Source material below:

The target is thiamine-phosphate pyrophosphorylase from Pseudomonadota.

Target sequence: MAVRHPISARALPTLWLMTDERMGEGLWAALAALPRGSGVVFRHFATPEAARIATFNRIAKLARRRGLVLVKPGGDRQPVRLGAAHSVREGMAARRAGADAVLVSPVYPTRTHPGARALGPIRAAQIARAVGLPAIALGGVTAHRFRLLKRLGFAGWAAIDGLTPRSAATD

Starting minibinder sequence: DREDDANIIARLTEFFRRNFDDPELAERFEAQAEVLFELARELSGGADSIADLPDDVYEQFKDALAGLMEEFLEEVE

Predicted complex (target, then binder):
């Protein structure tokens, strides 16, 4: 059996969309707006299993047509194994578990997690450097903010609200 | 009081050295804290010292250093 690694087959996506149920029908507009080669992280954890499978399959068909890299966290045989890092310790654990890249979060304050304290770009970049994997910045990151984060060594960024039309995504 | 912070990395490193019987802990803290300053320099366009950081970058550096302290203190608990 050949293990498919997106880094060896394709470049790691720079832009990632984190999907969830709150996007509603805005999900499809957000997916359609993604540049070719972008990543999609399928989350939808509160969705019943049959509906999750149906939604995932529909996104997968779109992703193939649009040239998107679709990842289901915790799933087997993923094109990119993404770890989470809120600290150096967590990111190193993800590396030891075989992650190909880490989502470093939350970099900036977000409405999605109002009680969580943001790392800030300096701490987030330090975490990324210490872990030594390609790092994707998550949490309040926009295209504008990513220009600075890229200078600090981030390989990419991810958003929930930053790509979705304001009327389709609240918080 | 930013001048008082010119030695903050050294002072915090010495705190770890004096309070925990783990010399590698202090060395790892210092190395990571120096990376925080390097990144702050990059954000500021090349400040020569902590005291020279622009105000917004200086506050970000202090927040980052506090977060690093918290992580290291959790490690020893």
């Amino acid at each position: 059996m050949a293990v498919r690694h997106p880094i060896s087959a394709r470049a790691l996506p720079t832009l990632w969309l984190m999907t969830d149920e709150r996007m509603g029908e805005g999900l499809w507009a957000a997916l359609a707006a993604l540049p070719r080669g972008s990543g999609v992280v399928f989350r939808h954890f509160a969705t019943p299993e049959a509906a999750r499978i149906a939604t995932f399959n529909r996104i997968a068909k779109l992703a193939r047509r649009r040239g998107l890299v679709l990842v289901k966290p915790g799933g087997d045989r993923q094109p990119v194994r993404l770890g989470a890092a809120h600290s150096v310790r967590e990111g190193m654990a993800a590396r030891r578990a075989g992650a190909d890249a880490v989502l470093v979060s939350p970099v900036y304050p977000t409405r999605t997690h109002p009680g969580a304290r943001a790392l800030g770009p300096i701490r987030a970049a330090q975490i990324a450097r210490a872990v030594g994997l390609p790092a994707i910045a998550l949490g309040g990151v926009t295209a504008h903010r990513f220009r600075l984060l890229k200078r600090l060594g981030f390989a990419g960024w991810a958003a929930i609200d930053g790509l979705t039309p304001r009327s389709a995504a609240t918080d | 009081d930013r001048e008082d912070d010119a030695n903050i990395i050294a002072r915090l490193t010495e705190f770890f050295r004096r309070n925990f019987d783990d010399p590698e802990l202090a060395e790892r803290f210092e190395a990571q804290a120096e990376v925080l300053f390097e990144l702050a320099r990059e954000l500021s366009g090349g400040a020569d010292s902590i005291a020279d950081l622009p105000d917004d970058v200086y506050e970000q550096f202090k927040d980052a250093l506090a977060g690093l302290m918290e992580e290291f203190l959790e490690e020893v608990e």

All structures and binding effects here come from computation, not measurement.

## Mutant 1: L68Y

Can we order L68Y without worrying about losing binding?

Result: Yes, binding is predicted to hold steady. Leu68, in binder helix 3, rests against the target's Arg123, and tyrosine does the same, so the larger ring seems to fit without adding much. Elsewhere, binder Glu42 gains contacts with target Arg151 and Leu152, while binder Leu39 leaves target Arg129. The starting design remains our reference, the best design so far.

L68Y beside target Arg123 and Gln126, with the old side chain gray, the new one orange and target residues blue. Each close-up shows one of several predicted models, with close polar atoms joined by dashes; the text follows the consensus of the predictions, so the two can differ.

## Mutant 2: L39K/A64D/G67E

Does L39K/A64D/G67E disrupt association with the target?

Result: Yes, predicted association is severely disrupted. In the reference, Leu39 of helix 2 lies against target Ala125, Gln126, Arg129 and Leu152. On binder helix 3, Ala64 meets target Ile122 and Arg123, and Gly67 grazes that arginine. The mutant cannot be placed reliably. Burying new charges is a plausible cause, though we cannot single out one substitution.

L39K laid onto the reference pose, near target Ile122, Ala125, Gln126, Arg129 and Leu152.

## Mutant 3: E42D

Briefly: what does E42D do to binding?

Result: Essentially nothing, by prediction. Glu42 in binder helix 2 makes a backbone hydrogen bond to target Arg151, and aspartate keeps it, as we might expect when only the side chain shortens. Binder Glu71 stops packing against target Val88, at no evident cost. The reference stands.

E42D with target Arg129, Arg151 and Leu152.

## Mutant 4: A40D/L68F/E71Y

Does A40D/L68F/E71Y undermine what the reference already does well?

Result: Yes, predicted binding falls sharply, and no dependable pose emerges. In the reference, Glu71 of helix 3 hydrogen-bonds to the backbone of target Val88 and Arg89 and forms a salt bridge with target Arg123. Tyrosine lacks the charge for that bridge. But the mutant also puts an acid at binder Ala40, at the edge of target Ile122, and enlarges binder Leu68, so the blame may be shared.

End of Source material.

--- The problem ---
Lines from the top of the entries through the line with "structure tokens, strides" are to be transcribed exactly, and nothing more.

--- Solution to this exercise ---
The target is thiamine-phosphate pyrophosphorylase from Pseudomonadota.

Target sequence: MAVRHPISARALPTLWLMTDERMGEGLWAALAALPRGSGVVFRHFATPEAARIATFNRIAKLARRRGLVLVKPGGDRQPVRLGAAHSVREGMAARRAGADAVLVSPVYPTRTHPGARALGPIRAAQIARAVGLPAIALGGVTAHRFRLLKRLGFAGWAAIDGLTPRSAATD

Starting minibinder sequence: DREDDANIIARLTEFFRRNFDDPELAERFEAQAEVLFELARELSGGADSIADLPDDVYEQFKDALAGLMEEFLEEVE

Predicted complex (target, then binder):
């Protein structure tokens, strides 16, 4: 059996969309707006299993047509194994578990997690450097903010609200 | 009081050295804290010292250093 690694087959996506149920029908507009080669992280954890499978399959068909890299966290045989890092310790654990890249979060304050304290770009970049994997910045990151984060060594960024039309995504 | 912070990395490193019987802990803290300053320099366009950081970058550096302290203190608990 050949293990498919997106880094060896394709470049790691720079832009990632984190999907969830709150996007509603805005999900499809957000997916359609993604540049070719972008990543999609399928989350939808509160969705019943049959509906999750149906939604995932529909996104997968779109992703193939649009040239998107679709990842289901915790799933087997993923094109990119993404770890989470809120600290150096967590990111190193993800590396030891075989992650190909880490989502470093939350970099900036977000409405999605109002009680969580943001790392800030300096701490987030330090975490990324210490872990030594390609790092994707998550949490309040926009295209504008990513220009600075890229200078600090981030390989990419991810958003929930930053790509979705304001009327389709609240918080 | 930013001048008082010119030695903050050294002072915090010495705190770890004096309070925990783990010399590698202090060395790892210092190395990571120096990376925080390097990144702050990059954000500021090349400040020569902590005291020279622009105000917004200086506050970000202090927040980052506090977060690093918290992580290291959790490690020893």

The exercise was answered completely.